Steve Jenkins of The Monthly Film Bulletin wrote that "for the most part Cujo works very effectively as a near reductio ad absurdum of the woman-in-peril-mode", but disliked that the film changed the ending from the book, thinking it made "absolutely no sense in terms of the film's logic". Author and film critic Leonard Maltin gave the film three out of a possible four stars, calling it "genuinely frightening", and also writing: "Builds slowly but surely to [its] terrifying (but not gory) climax". Stephen King called the film "terrific" and named it one of his favorite adaptations.

Film student Alice Foulkes wrote a retrospective review of Cujo for The National Student in 2018, in which she argued that the absence of fantasy elements and general plausibility of Cujo make it more terrifying than most horror films.

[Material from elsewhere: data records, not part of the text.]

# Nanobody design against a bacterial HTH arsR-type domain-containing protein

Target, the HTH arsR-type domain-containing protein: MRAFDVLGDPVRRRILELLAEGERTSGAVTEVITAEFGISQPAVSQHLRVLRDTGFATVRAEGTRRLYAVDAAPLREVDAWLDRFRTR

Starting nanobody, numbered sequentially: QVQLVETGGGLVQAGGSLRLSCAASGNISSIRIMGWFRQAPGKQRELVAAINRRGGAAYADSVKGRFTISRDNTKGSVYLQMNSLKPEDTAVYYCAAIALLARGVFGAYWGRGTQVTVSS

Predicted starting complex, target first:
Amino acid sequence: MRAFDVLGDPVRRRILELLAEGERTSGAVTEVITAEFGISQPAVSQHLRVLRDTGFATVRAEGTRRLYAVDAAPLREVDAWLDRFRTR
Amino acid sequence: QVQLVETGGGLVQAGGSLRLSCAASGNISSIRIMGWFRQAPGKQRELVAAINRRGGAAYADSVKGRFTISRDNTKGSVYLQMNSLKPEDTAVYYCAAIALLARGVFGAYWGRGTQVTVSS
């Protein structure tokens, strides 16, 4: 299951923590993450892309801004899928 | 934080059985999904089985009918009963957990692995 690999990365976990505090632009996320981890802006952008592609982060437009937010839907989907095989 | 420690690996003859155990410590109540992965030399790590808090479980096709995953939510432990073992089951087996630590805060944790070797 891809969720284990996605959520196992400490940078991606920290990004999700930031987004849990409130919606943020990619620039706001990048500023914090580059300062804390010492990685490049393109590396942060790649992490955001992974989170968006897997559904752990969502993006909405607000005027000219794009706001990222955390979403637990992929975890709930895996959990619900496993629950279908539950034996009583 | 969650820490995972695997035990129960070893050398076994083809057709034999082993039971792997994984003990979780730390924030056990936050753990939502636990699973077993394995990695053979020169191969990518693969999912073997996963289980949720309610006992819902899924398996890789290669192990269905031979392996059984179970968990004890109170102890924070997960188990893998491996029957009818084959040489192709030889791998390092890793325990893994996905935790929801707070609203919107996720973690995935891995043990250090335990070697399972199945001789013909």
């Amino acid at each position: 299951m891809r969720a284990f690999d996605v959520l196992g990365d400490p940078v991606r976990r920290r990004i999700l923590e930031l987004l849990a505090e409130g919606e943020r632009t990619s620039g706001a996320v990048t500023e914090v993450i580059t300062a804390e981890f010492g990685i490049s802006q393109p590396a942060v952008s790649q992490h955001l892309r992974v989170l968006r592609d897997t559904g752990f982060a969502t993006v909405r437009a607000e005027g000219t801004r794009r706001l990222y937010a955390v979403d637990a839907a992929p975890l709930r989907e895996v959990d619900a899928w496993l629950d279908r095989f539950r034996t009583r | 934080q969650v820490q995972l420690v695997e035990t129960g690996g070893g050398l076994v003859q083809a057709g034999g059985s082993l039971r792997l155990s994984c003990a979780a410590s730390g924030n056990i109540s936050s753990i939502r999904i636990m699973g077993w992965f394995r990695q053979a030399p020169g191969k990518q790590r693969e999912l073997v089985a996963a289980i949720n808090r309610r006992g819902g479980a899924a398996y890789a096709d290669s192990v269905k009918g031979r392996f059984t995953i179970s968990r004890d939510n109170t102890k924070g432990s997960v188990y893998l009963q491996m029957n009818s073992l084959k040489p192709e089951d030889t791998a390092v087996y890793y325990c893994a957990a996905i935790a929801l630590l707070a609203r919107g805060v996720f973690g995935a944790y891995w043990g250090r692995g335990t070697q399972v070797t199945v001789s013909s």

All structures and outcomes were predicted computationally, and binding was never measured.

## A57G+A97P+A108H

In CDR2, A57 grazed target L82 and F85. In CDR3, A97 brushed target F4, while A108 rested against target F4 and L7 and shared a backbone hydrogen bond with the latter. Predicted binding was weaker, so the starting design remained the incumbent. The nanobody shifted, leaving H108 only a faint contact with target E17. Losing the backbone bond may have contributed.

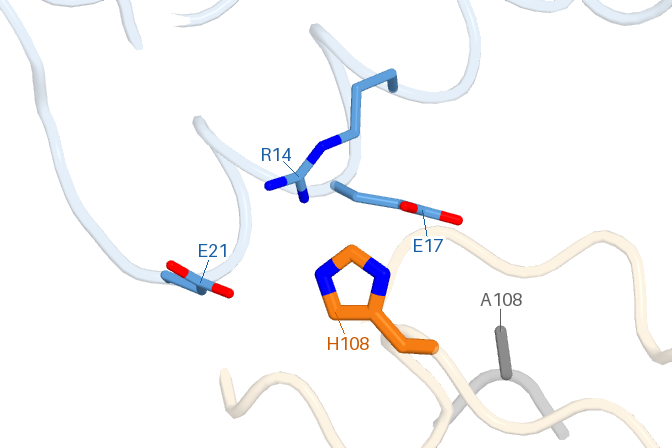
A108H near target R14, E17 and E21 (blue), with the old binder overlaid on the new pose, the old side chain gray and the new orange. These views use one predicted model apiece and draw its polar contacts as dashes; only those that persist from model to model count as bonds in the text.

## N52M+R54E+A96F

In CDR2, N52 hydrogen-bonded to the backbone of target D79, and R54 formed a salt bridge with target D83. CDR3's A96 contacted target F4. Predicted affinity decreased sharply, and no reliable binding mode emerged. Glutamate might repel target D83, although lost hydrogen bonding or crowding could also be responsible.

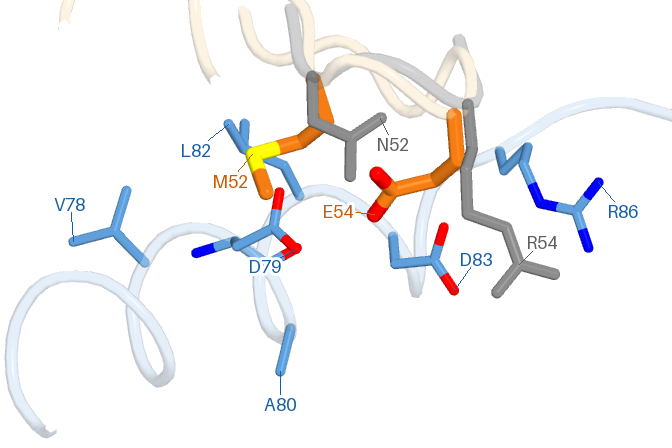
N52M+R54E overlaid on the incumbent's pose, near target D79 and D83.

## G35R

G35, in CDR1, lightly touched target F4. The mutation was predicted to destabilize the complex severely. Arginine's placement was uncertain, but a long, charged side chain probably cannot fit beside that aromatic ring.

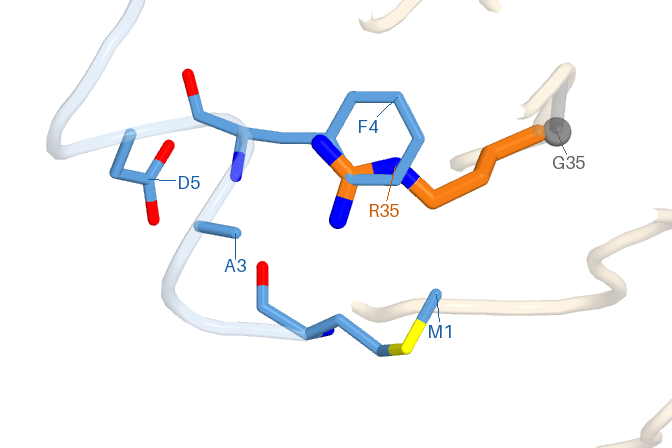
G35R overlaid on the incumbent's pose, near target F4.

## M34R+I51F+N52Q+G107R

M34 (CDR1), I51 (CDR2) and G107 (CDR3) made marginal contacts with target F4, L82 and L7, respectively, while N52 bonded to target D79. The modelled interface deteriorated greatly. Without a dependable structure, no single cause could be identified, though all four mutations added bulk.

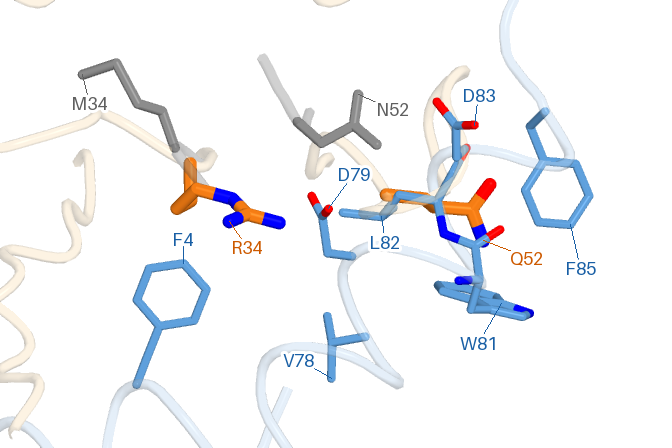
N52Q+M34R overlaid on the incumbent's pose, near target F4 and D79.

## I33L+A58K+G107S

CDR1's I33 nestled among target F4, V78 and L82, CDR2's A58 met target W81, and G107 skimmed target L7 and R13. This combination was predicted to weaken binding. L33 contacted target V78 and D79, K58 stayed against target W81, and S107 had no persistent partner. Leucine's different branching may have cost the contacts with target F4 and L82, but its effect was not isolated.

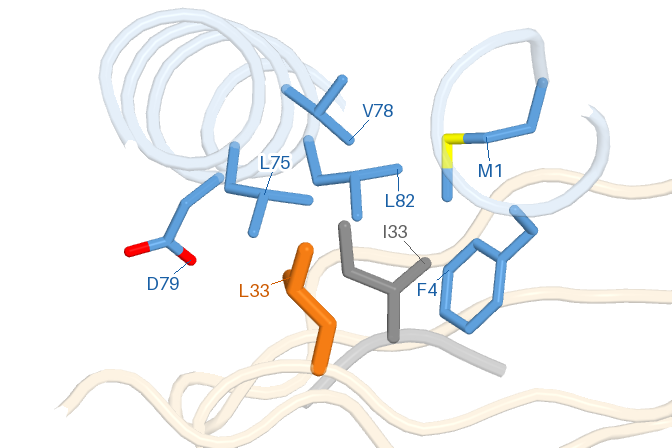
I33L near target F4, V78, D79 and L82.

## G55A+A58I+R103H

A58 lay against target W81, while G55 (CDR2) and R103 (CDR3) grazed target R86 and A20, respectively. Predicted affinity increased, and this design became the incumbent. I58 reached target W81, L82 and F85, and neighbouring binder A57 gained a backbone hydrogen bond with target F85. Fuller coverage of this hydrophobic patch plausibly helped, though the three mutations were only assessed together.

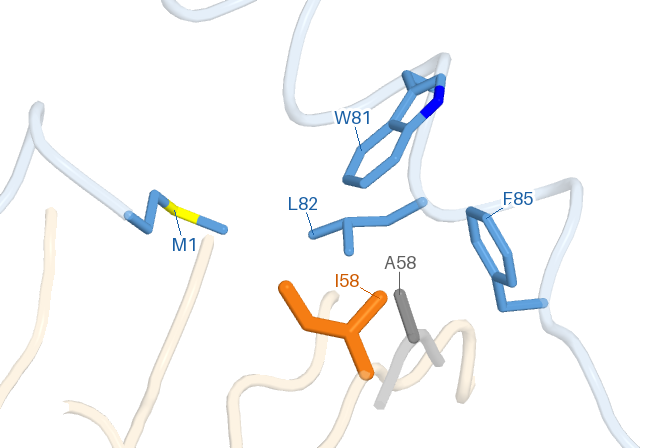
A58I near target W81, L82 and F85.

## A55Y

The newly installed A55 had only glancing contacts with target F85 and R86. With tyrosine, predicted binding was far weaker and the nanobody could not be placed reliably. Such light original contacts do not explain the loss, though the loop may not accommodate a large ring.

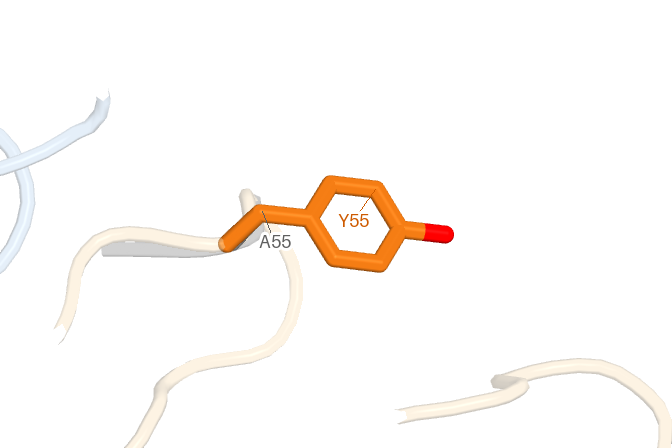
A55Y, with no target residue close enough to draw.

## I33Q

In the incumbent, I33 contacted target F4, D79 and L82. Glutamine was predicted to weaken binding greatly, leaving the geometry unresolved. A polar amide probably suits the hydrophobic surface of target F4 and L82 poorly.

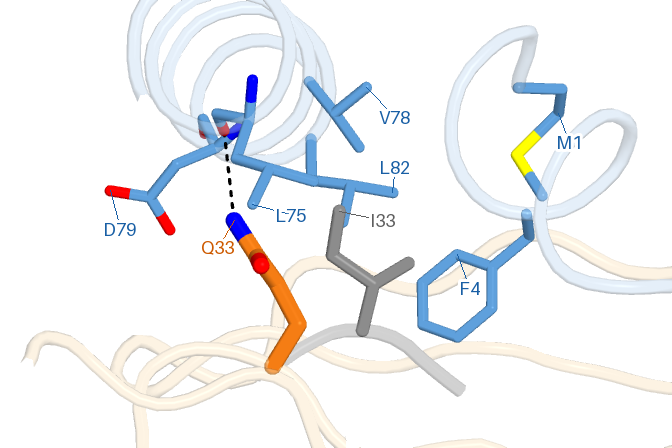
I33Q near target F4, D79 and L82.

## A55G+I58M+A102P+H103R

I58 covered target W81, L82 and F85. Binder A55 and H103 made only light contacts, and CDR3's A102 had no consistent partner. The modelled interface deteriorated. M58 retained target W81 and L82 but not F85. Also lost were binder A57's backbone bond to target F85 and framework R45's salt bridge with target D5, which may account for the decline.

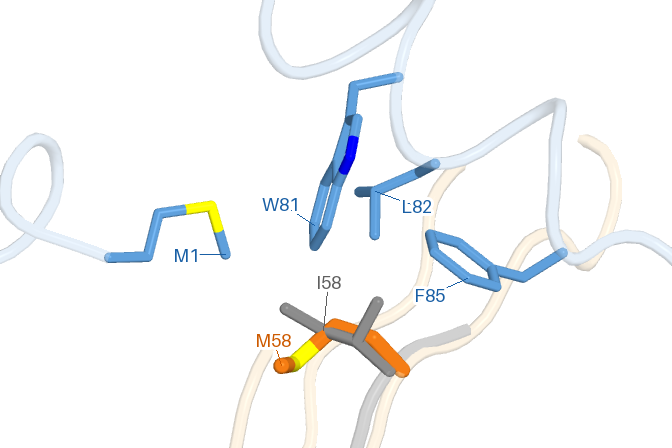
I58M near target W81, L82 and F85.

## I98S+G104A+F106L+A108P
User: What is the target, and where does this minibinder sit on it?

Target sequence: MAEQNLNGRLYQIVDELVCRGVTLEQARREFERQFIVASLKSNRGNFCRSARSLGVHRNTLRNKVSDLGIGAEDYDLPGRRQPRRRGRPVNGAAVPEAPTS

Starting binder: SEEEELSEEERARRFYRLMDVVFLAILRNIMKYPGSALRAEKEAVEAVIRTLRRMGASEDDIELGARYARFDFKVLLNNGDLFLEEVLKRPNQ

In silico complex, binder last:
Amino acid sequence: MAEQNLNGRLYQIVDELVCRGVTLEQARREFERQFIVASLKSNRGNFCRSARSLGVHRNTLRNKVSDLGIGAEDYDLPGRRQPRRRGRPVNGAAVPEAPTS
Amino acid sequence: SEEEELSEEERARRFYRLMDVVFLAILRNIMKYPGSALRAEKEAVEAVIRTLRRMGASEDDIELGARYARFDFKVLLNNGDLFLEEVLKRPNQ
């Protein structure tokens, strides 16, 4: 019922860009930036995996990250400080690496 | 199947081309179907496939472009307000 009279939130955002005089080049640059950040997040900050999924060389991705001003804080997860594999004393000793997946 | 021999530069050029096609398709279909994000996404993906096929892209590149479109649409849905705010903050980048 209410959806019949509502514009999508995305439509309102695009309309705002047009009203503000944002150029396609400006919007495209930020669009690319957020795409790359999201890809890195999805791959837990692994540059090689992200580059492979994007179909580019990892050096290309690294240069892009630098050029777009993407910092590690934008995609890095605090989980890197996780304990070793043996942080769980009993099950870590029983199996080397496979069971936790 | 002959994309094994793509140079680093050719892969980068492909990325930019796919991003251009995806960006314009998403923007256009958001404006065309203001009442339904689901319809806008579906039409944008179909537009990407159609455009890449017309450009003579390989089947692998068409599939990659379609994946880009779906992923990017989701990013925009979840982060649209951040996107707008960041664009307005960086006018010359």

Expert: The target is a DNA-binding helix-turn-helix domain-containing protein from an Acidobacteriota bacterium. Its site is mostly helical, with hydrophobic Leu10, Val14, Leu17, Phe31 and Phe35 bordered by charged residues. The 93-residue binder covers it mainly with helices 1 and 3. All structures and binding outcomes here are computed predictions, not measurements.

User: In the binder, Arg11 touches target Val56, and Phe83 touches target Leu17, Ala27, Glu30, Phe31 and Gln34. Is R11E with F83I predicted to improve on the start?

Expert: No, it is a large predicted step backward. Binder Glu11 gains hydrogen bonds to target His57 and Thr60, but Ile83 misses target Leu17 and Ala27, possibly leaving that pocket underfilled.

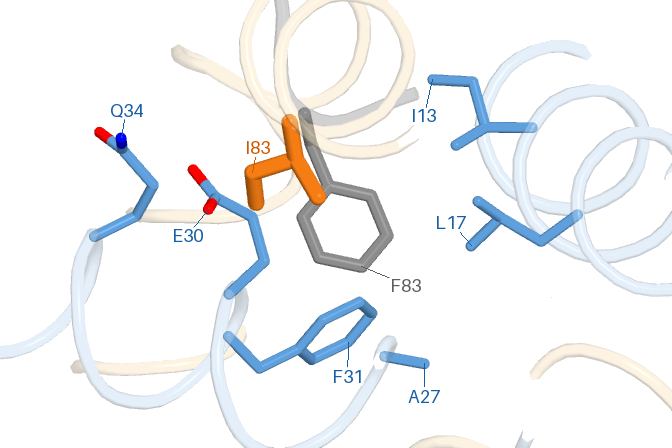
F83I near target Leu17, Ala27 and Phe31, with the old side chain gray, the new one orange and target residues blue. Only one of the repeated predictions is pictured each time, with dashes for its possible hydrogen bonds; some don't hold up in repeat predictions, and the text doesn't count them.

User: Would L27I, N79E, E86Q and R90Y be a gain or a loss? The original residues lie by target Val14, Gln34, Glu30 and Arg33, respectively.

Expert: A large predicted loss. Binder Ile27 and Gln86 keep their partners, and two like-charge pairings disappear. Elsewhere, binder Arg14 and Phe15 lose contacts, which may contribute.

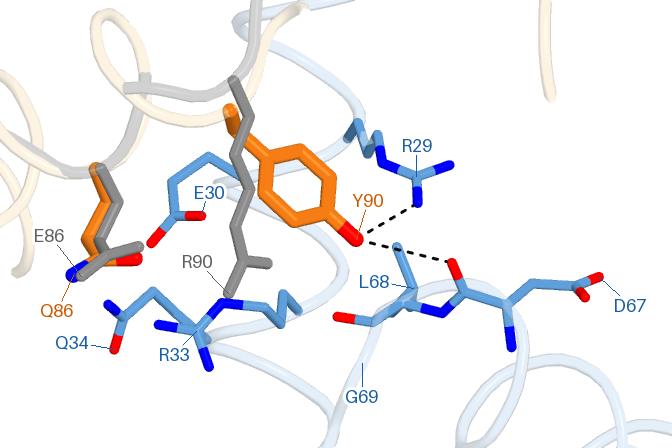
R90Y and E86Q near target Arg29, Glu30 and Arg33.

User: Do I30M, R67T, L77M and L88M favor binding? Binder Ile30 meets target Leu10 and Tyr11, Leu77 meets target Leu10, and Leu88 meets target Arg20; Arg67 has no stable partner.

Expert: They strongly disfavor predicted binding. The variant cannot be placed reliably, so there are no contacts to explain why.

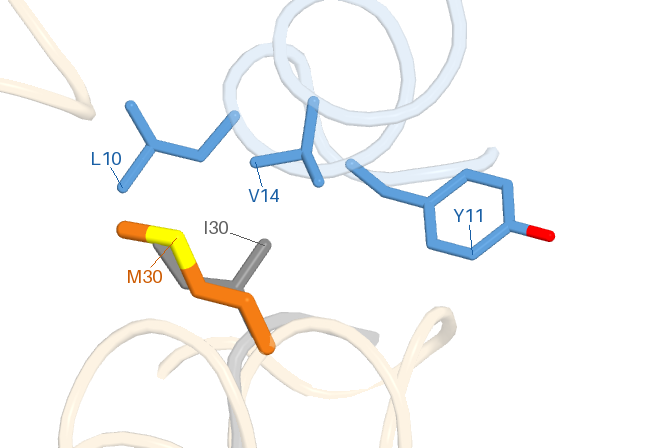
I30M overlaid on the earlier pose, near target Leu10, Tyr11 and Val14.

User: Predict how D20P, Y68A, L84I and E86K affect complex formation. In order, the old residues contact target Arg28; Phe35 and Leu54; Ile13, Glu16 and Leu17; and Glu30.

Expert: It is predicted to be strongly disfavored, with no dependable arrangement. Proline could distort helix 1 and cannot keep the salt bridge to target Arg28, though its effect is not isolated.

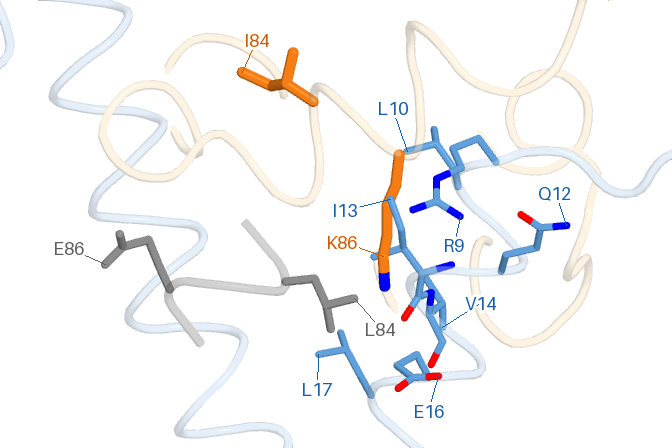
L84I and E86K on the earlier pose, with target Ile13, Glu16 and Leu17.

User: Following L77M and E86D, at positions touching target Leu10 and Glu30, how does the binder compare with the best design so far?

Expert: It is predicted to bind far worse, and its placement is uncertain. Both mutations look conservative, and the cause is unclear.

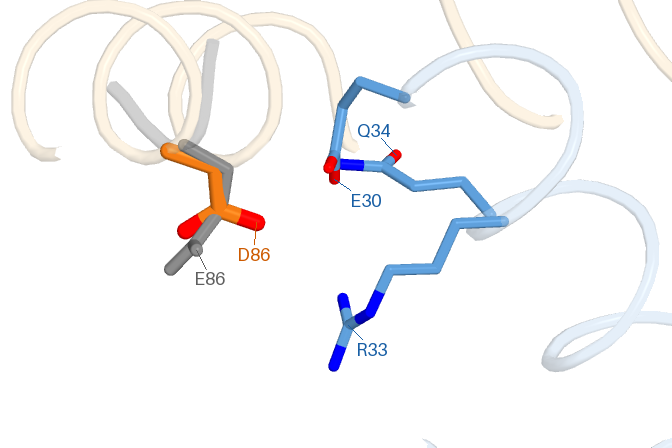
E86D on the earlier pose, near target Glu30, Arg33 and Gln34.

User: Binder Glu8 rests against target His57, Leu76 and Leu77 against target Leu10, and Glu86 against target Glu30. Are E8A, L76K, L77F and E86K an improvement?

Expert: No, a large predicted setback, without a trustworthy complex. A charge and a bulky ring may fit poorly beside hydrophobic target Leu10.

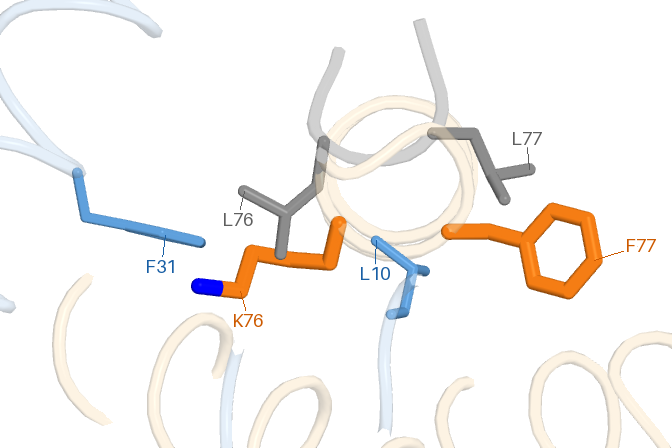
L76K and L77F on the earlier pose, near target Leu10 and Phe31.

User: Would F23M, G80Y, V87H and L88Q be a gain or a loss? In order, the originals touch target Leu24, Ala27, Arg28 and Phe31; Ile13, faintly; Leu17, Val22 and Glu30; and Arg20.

On review aggregation website Rotten Tomatoes, it holds a 60% approval rating based on 45 reviews, with the website's consensus stating: "Cujo is artless work punctuated with moments of high canine gore and one wild Dee Wallace performance". On Metacritic, the film holds a 57 out of 100 based on reviews from 8 critics, indicating "mixed or average" reviews.

== Remake ==
In March 2025, Netflix announced they were developing a remake of the film with Roy Lee serving as producer.